Dataset excerpts:

--*--

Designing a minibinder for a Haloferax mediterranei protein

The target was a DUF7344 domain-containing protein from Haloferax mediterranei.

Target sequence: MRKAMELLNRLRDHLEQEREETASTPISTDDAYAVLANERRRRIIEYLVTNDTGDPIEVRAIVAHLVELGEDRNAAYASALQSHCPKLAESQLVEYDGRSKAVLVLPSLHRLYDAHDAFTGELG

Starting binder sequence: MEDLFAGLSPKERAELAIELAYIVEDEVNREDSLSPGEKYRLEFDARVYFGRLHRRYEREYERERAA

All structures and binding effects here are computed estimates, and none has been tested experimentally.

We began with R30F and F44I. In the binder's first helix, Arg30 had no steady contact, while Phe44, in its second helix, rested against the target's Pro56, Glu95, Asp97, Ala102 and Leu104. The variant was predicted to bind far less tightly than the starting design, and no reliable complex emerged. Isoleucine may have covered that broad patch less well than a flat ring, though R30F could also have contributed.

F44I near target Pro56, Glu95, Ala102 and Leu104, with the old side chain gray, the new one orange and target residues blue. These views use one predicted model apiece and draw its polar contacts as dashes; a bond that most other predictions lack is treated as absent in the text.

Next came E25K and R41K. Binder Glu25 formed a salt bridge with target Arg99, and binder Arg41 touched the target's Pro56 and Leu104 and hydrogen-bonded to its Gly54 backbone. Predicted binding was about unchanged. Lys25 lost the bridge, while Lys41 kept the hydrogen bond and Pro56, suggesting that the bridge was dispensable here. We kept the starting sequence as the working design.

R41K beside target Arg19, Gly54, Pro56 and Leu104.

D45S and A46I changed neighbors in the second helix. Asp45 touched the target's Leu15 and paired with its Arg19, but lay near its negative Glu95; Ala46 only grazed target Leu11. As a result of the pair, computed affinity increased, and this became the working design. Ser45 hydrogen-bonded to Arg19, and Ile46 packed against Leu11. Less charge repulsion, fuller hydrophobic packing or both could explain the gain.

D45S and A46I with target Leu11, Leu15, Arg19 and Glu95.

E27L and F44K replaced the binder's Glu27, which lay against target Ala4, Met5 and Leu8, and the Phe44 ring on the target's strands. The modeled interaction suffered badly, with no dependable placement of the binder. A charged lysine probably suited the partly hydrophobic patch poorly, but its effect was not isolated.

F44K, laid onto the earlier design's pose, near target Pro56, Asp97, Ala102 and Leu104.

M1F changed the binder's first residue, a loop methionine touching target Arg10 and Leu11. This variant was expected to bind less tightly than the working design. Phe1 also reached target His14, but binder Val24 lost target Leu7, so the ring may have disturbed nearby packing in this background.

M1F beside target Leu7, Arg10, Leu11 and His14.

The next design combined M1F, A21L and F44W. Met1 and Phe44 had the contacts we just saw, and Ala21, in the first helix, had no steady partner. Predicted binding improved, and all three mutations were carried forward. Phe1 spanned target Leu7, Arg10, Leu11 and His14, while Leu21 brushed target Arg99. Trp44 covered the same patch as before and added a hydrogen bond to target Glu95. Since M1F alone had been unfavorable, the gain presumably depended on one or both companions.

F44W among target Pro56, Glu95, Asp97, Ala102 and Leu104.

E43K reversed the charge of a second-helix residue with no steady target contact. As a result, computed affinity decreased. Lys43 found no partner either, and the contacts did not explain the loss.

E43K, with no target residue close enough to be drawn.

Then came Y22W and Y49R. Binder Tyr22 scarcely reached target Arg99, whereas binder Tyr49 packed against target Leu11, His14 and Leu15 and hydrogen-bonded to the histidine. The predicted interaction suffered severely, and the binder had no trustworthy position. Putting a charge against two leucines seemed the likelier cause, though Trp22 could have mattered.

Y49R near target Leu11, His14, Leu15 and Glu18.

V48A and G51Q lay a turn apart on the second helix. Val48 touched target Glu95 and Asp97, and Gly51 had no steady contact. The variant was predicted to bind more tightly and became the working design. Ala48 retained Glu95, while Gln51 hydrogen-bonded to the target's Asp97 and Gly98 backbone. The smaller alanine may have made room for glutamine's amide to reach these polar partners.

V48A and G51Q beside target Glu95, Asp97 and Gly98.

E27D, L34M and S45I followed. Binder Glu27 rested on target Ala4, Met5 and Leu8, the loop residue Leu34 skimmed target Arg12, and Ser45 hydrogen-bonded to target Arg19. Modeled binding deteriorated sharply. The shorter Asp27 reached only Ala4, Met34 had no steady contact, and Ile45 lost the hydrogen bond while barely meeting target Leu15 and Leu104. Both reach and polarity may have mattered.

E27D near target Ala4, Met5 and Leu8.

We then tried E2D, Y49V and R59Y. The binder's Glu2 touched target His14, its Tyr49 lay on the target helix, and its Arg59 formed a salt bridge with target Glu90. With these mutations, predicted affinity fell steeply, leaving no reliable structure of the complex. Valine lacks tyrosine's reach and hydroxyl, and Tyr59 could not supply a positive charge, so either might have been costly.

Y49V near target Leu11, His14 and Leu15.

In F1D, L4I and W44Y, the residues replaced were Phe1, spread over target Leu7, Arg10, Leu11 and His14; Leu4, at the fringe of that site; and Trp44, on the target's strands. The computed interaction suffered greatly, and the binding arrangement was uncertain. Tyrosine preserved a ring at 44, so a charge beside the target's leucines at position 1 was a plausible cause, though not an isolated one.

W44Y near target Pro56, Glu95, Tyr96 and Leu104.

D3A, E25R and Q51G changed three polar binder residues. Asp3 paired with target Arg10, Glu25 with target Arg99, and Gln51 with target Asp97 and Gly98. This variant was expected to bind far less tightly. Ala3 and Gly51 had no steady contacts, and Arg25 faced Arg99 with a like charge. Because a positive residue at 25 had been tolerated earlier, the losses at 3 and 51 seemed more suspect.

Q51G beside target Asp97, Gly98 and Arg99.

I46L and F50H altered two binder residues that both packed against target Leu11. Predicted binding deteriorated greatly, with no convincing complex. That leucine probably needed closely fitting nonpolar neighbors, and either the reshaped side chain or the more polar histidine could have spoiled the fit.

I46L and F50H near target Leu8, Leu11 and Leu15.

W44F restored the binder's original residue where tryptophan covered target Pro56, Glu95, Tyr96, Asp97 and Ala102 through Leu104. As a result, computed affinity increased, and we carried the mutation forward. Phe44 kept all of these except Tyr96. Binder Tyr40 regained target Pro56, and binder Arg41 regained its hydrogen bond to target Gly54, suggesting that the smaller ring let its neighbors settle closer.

--*--

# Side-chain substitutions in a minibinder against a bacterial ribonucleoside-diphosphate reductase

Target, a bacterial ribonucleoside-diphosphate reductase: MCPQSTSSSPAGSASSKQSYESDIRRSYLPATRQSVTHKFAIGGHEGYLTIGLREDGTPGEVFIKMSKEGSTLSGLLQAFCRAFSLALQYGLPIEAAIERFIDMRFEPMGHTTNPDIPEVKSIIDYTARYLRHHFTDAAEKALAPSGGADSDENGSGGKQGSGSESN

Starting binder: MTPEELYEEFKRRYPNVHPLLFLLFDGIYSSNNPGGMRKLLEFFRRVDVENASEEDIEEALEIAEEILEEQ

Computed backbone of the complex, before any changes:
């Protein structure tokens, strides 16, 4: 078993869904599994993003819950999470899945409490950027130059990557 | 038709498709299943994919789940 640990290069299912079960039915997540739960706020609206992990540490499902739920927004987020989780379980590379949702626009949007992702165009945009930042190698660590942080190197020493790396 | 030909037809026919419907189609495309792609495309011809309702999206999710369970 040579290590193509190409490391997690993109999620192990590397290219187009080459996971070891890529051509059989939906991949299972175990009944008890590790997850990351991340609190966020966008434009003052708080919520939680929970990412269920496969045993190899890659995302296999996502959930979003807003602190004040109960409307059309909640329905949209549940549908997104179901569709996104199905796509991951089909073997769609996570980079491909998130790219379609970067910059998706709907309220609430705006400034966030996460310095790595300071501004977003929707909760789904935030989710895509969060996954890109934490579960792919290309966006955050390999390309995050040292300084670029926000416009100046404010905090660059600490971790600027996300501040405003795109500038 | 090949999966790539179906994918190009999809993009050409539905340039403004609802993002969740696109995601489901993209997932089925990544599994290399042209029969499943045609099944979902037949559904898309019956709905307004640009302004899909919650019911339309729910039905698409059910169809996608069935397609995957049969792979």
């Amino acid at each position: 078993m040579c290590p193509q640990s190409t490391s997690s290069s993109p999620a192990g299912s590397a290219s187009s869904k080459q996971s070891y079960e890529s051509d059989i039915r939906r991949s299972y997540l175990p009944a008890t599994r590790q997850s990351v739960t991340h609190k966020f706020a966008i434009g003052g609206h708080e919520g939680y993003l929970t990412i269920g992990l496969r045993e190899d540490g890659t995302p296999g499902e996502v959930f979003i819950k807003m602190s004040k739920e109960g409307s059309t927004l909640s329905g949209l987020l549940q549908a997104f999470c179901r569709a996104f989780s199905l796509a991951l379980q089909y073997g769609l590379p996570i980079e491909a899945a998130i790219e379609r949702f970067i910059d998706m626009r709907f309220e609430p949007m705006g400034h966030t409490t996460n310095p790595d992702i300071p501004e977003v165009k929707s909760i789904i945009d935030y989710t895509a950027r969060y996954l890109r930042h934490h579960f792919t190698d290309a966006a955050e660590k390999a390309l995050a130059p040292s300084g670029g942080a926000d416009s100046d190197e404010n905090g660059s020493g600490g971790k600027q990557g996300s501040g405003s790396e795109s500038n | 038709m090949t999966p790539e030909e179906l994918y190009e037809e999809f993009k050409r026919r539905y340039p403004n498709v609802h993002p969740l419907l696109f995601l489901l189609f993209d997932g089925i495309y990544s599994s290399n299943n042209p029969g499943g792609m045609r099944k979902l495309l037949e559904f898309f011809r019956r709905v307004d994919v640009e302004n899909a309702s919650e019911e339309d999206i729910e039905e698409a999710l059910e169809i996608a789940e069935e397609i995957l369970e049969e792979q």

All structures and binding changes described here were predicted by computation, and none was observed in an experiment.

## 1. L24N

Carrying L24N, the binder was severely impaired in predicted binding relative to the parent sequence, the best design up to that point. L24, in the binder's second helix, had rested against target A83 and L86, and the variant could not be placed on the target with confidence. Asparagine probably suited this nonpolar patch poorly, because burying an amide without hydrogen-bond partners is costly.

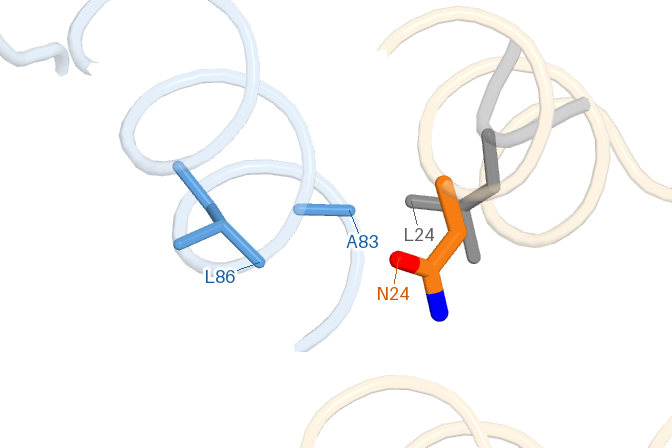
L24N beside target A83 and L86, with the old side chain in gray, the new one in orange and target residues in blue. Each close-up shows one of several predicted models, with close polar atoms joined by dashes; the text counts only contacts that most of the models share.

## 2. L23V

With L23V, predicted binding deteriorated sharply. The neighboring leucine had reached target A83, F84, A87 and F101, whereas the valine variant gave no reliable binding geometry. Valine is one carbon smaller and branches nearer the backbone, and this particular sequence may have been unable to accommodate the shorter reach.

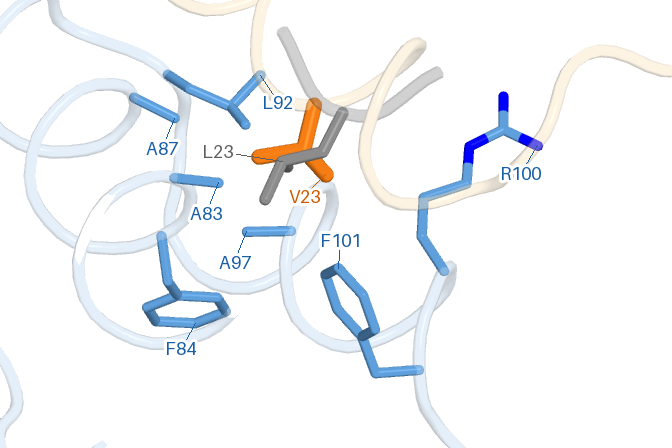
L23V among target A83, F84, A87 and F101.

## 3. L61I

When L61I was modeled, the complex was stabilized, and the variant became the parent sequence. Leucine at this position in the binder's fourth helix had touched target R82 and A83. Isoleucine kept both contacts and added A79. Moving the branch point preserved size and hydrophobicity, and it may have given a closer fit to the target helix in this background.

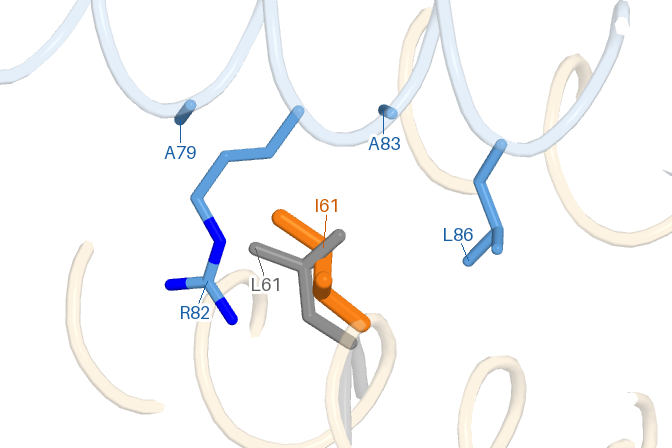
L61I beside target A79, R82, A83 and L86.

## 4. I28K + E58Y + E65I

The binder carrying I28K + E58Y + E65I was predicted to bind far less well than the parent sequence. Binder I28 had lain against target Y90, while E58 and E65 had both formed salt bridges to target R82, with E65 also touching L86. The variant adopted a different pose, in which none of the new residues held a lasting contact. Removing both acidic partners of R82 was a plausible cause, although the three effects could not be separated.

--*--

REQUIRED ACTION:
Write down exactly the span of lines above from the one containing "Designing a minibinder" to the one containing "The target was", both ends included.

RESULT OF THIS TASK:
Designing a minibinder for a Haloferax mediterranei protein

The target was a DUF7344 domain-containing protein from Haloferax mediterranei.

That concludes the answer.